» AVAILABLE RECORDS
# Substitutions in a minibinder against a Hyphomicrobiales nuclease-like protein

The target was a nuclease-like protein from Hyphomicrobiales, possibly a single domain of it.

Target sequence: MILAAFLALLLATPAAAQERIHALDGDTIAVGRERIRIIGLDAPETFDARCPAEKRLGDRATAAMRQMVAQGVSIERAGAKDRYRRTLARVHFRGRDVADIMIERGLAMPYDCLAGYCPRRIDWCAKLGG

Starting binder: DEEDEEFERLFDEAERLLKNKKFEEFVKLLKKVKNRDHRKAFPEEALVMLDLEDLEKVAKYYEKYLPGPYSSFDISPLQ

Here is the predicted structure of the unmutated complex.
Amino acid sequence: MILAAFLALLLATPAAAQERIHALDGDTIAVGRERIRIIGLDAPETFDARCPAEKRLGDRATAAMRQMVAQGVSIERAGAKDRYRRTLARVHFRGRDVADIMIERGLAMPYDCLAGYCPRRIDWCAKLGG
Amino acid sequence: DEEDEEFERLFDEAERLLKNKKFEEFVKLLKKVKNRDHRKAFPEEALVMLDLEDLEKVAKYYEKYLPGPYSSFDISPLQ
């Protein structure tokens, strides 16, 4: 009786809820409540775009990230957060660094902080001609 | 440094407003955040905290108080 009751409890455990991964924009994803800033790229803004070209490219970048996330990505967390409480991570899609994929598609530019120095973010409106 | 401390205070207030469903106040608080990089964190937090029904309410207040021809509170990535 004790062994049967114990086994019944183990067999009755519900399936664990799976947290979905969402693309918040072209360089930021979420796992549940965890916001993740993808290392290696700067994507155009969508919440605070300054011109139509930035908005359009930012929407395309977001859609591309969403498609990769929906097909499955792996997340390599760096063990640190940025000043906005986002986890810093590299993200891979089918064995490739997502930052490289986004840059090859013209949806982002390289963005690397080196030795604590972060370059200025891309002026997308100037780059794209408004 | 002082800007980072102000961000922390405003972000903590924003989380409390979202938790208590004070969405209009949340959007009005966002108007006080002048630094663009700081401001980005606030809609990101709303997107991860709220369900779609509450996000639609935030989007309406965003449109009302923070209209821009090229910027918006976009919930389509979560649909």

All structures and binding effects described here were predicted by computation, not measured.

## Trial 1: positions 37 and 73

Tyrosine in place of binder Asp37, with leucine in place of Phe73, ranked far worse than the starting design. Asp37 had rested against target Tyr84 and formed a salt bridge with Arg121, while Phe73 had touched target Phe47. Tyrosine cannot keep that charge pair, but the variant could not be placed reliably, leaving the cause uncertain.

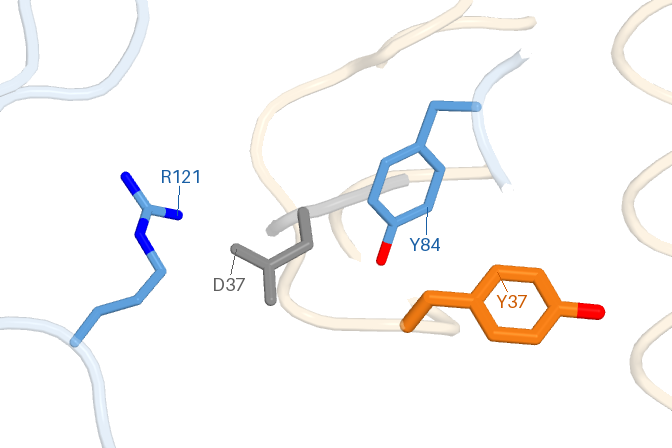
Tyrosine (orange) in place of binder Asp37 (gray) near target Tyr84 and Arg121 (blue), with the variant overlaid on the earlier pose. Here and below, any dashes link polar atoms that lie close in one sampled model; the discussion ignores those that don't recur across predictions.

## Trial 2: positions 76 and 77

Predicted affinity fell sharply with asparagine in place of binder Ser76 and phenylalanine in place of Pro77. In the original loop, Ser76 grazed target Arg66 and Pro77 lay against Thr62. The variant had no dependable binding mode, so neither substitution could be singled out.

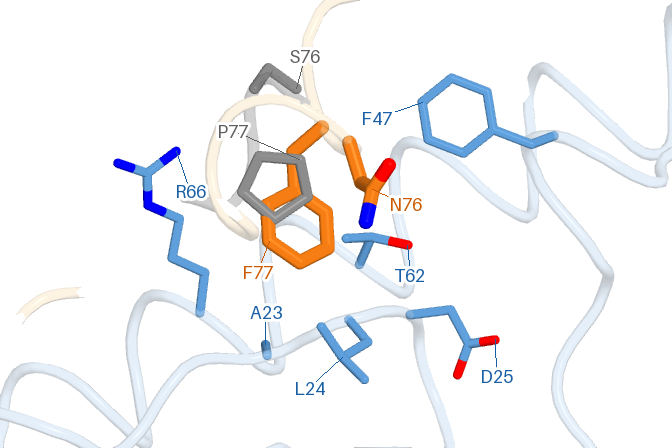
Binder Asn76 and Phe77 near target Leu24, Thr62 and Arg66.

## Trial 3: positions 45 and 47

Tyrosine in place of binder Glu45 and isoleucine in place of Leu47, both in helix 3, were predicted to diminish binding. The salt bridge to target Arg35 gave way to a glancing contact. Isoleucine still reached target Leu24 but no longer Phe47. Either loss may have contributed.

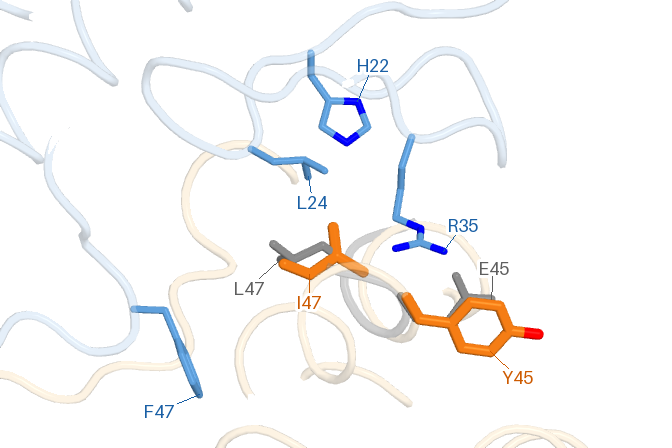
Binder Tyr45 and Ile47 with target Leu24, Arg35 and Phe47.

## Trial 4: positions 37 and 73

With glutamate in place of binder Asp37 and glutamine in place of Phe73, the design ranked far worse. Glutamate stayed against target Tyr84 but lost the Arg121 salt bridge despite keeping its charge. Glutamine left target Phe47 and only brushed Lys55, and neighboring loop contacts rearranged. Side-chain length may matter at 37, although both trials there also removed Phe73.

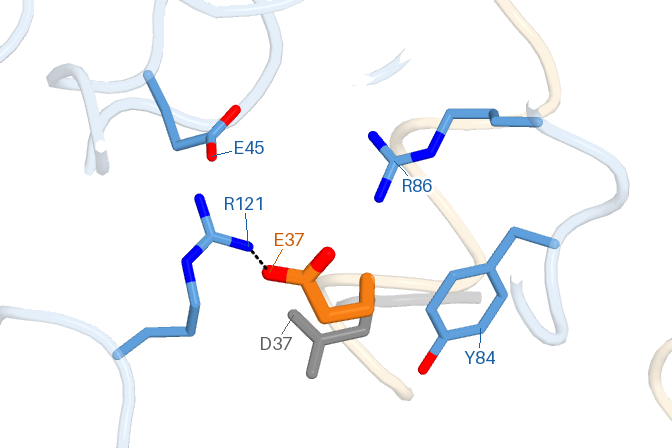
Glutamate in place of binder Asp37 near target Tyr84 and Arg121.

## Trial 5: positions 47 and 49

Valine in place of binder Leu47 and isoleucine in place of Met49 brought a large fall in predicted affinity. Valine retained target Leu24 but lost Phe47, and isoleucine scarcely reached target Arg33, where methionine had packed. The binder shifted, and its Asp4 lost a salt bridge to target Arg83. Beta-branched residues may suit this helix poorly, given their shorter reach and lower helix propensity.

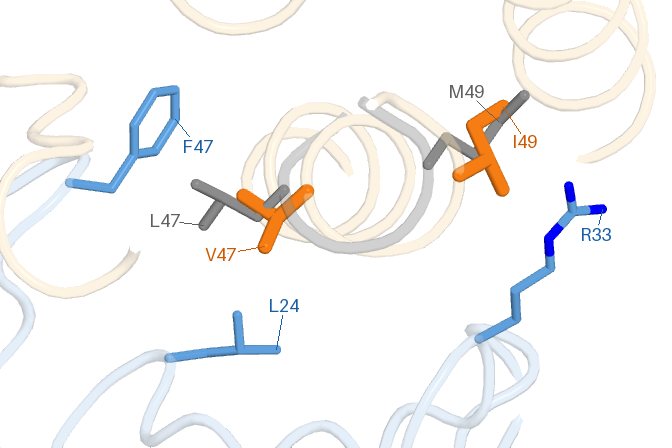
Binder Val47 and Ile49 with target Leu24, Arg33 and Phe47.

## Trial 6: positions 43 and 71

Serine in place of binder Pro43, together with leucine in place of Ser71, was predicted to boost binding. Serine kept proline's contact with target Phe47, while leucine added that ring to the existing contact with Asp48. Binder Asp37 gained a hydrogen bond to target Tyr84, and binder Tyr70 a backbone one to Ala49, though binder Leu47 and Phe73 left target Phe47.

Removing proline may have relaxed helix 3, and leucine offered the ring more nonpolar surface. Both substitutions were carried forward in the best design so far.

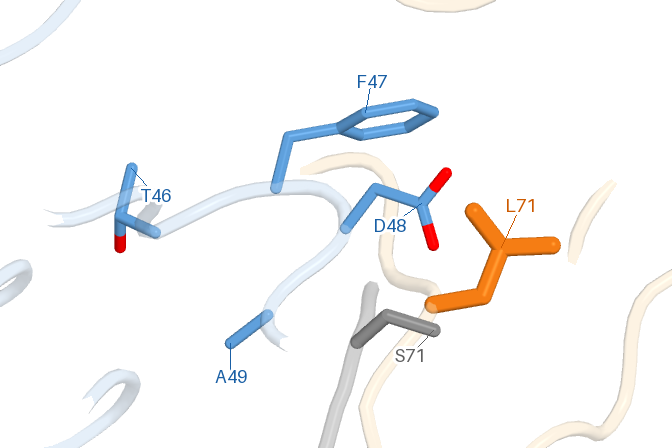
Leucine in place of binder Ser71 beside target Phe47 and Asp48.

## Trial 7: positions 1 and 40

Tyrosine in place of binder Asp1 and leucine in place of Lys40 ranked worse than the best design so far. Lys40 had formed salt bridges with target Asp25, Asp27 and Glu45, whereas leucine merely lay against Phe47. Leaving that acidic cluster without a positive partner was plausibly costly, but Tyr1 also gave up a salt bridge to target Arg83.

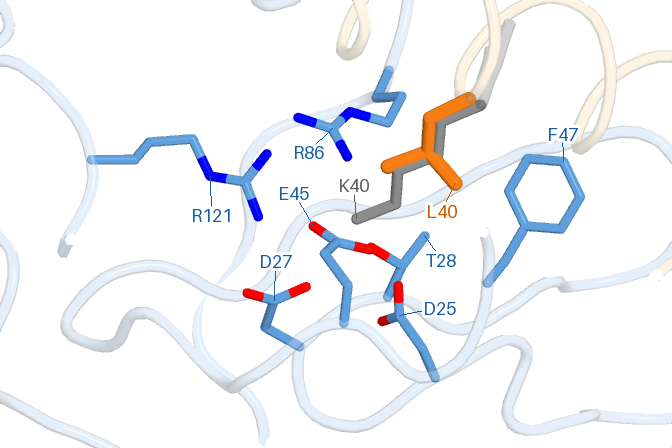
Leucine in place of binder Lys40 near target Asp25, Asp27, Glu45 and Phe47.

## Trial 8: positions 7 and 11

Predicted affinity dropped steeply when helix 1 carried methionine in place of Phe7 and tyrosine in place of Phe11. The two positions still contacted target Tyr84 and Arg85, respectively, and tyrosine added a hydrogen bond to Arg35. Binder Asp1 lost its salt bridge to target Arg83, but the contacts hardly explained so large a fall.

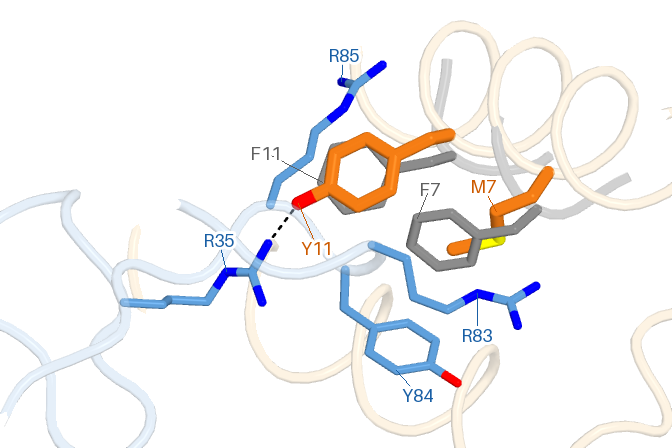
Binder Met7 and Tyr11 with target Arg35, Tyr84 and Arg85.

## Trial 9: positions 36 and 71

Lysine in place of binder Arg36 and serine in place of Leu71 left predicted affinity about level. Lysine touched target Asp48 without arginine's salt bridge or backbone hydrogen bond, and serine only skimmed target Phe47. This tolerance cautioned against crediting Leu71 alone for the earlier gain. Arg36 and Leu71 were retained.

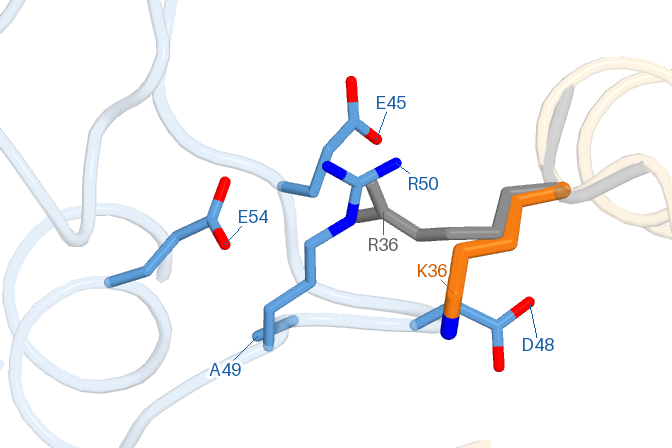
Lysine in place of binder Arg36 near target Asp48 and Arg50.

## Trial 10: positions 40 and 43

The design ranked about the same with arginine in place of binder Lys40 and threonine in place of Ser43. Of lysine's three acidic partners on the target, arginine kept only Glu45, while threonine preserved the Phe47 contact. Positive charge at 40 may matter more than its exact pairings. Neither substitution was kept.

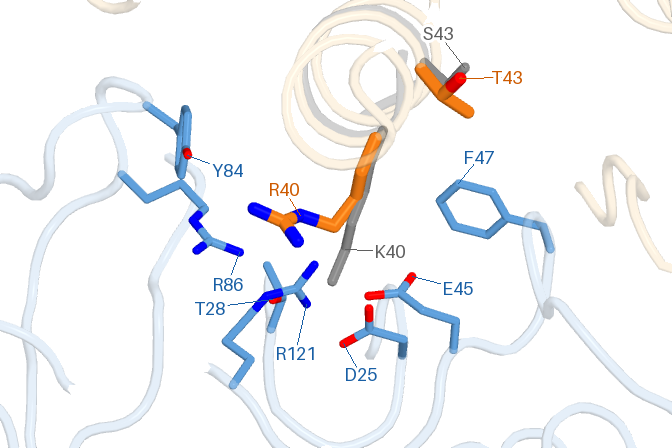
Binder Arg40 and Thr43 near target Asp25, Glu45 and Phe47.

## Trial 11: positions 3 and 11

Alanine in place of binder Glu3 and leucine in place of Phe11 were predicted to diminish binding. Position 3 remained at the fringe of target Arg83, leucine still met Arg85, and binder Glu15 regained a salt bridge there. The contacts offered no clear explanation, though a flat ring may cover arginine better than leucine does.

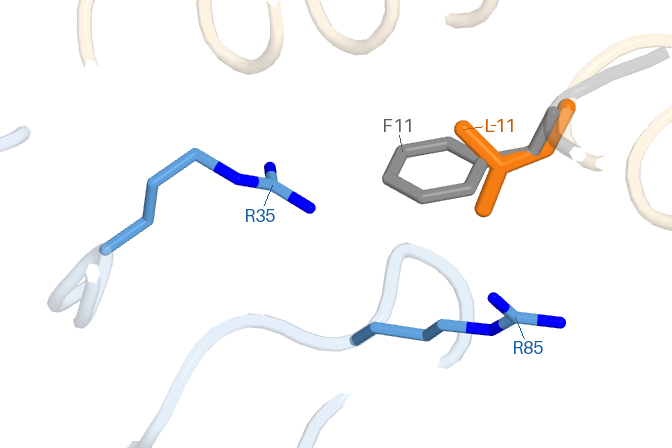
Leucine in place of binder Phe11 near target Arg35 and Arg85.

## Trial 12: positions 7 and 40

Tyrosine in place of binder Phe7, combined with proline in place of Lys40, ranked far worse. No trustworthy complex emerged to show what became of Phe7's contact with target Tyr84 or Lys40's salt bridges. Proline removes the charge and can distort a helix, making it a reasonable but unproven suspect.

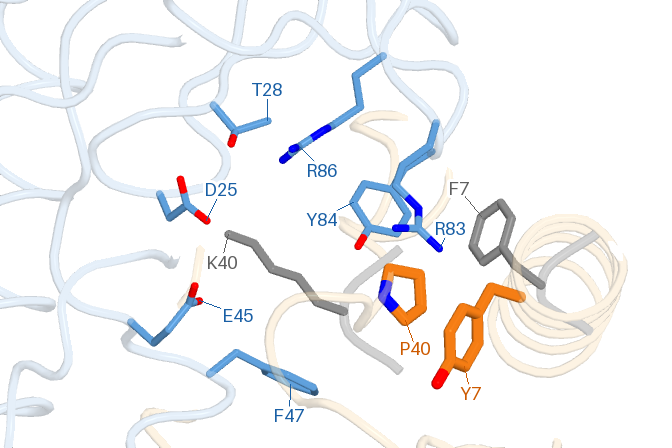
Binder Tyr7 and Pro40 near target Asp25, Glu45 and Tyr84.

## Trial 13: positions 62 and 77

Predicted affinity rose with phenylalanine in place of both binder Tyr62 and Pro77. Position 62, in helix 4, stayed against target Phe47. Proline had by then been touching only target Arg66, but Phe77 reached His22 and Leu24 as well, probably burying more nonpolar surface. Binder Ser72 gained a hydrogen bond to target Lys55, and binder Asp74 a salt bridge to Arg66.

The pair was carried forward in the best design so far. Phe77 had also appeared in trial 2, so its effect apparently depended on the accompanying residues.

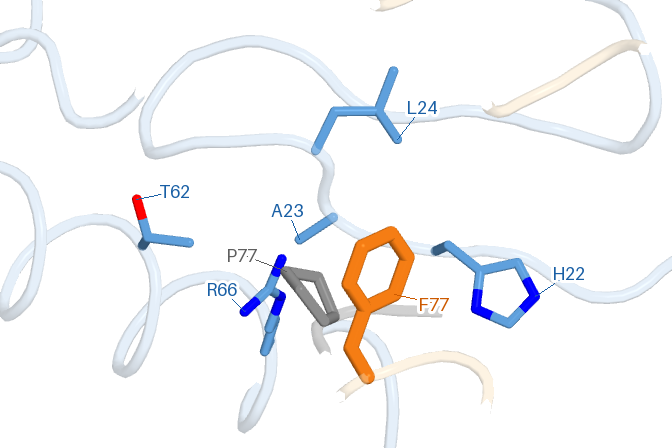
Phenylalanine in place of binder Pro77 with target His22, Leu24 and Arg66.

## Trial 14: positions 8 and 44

» EXERCISE INSTRUCTIONS
Across the listing above, find all lines where the word "Hyphomicrobiales" is present and copy them.

» EXERCISE RESULT
# Substitutions in a minibinder against a Hyphomicrobiales nuclease-like protein
The target was a nuclease-like protein from Hyphomicrobiales, possibly a single domain of it.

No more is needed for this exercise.